The study which looked into the global patterns and trends in colorectal cancer incidence and mortality, warned that the global burden of colorectal cancer is expected to increase by 60% to more than 2.2 million new cases and 1.1 million deaths come 2030.

Results from the study stated that colorectal cancer “incidence and mortality rates vary up to 10-fold worldwide, with distinct gradients across human development levels, pointing towards widening disparities and an increasing burden in countries in transition.”

On a general note, the study revealed that  colorectal cancer incidence and mortality rate are rapidly increasing in many low-income and middle-income countries, and that “stabilizing or decreasing trends tend to be seen in highly developed countries where rates remain among the highest in the world.”

With that, the study concluded that there’s an orderly connection between the patterns and trends of the ailment and the present human development levels.
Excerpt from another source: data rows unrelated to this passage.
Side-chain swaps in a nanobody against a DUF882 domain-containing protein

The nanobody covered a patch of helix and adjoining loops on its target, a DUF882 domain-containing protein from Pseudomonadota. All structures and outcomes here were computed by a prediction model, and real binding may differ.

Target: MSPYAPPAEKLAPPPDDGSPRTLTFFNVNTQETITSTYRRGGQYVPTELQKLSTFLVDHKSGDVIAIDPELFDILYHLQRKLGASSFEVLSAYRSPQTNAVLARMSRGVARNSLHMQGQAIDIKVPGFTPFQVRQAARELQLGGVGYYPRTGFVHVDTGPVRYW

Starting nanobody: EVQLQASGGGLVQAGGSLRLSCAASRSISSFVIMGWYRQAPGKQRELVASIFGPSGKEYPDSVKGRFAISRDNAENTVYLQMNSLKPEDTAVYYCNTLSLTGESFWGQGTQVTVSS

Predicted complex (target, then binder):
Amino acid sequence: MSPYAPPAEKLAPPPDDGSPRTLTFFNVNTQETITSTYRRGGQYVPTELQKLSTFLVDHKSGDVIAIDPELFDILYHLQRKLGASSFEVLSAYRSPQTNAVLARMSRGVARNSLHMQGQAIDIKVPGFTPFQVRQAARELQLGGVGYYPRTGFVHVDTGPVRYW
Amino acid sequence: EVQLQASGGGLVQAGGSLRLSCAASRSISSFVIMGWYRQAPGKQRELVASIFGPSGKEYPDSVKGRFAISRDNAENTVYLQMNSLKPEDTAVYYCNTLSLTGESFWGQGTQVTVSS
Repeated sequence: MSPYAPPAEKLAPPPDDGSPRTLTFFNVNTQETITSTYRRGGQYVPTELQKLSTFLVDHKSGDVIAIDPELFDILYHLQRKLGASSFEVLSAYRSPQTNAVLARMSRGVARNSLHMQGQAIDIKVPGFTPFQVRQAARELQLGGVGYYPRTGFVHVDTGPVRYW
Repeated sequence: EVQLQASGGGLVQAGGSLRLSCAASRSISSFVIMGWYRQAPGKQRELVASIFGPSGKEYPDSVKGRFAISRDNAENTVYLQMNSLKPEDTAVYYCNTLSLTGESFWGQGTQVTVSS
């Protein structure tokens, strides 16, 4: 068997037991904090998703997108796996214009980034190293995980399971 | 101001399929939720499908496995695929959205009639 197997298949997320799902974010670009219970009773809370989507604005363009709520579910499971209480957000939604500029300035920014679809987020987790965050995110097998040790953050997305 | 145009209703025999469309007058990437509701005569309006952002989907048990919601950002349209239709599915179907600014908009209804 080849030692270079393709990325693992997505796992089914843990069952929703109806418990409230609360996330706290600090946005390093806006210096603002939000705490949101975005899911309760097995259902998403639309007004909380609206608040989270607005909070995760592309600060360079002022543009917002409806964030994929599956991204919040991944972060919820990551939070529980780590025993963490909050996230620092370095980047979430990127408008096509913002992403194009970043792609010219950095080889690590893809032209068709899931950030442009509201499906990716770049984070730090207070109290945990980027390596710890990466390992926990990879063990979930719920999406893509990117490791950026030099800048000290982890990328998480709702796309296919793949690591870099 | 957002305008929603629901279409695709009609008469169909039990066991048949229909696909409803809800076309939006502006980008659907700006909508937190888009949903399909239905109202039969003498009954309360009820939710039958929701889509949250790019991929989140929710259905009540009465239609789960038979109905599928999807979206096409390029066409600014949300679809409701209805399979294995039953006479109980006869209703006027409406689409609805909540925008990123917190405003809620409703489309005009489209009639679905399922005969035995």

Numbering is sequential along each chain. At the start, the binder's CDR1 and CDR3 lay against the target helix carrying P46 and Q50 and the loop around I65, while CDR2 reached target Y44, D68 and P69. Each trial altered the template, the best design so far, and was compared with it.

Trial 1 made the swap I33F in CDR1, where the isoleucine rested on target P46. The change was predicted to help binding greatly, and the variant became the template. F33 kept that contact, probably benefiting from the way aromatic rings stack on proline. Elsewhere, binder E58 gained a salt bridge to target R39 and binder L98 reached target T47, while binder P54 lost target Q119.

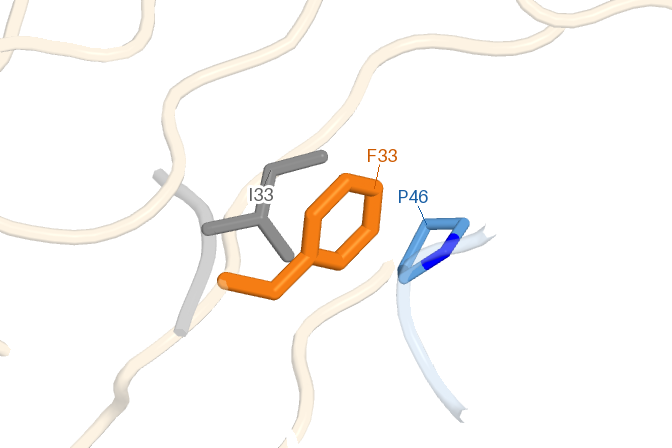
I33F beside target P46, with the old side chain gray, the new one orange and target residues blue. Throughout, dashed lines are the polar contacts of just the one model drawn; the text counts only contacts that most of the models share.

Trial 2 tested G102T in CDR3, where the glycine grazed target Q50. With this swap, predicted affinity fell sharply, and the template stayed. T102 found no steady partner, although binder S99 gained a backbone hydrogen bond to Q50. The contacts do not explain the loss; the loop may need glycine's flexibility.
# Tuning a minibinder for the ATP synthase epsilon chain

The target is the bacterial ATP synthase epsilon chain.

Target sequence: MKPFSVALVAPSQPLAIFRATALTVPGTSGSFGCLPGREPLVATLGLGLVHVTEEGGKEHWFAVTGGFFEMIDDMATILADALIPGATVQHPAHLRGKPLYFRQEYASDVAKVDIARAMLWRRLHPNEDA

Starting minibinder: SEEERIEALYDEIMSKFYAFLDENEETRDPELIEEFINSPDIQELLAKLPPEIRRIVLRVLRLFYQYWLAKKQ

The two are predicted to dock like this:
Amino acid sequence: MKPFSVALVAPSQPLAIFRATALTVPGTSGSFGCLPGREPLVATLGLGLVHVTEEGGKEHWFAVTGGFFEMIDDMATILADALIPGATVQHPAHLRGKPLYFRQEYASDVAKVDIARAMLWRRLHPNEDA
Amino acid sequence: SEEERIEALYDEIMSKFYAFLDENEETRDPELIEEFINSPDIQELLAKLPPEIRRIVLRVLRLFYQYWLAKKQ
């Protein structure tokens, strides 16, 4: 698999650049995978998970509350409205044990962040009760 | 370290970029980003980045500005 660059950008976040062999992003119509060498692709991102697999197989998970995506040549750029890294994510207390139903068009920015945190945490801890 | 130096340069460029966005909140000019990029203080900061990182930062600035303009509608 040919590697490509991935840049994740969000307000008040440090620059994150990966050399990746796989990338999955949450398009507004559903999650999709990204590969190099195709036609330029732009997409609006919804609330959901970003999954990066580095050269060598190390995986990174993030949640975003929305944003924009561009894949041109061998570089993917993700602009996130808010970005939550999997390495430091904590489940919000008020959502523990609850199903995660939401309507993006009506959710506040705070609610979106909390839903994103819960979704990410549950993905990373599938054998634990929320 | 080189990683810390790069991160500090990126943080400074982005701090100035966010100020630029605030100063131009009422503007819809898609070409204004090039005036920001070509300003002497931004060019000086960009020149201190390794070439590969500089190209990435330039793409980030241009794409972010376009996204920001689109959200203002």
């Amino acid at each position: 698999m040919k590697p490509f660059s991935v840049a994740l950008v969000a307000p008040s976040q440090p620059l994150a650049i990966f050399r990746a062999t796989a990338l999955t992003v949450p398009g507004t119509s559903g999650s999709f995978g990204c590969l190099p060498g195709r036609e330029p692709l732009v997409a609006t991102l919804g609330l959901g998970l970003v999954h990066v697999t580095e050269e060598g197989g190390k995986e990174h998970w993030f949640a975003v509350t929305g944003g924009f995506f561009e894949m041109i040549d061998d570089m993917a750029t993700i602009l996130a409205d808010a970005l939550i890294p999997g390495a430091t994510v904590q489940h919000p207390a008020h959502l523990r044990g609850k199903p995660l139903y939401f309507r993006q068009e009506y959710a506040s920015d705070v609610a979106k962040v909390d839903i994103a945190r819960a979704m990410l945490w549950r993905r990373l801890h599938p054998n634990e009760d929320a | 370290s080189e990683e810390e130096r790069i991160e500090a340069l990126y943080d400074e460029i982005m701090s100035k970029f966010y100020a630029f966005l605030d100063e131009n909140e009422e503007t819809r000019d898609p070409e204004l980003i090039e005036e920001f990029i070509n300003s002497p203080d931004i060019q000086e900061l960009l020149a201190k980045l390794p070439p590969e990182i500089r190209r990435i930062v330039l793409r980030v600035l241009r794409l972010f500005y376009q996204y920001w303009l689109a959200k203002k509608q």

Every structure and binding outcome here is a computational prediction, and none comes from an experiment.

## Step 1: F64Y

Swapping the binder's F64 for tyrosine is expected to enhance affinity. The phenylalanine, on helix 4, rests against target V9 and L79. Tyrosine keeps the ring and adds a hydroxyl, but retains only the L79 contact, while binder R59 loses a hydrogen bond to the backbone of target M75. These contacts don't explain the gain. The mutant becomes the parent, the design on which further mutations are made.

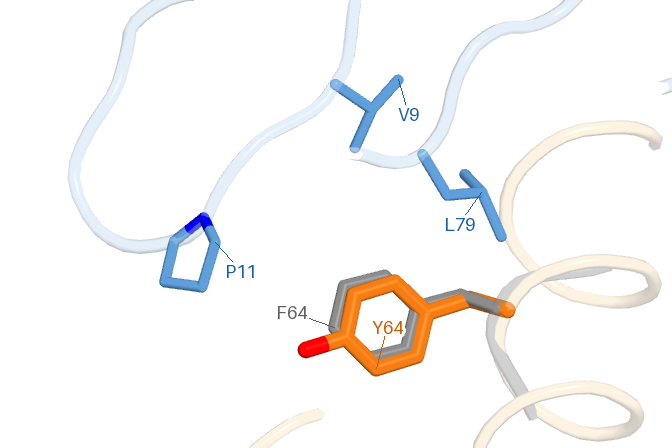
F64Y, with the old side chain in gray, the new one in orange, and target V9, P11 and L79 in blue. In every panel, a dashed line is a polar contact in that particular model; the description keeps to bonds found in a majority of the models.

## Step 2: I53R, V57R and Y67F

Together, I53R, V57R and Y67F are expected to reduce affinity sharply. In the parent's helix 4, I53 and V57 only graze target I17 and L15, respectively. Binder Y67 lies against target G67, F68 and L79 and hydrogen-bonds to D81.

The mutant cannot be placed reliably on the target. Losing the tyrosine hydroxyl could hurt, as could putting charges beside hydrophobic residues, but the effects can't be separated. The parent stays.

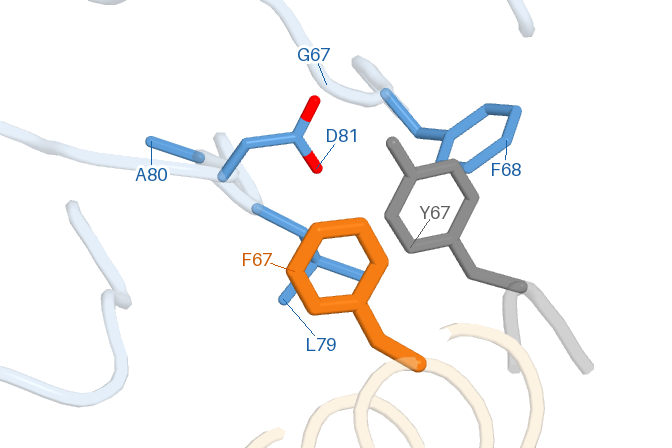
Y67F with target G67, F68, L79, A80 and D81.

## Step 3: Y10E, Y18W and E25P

As related, the incremental changes in the ailment, “might reflect the adoption of more western lifestyles.”

Reporting this, CNN cited another study from the International Agency for Research on Cancer, which analyzed the rates of colorectal cancer across all levels of the Human Development Index (HDI) in 184 countries and found that the higher the HDI, the higher the rates of bowel cancer.

It was highlighted that “countries with a very high HDI had levels, on average, six-time higher than countries with a low HDI,” and that “Men are at greater risk of the disease,” albeit the reasons for that are yet to be fully understood.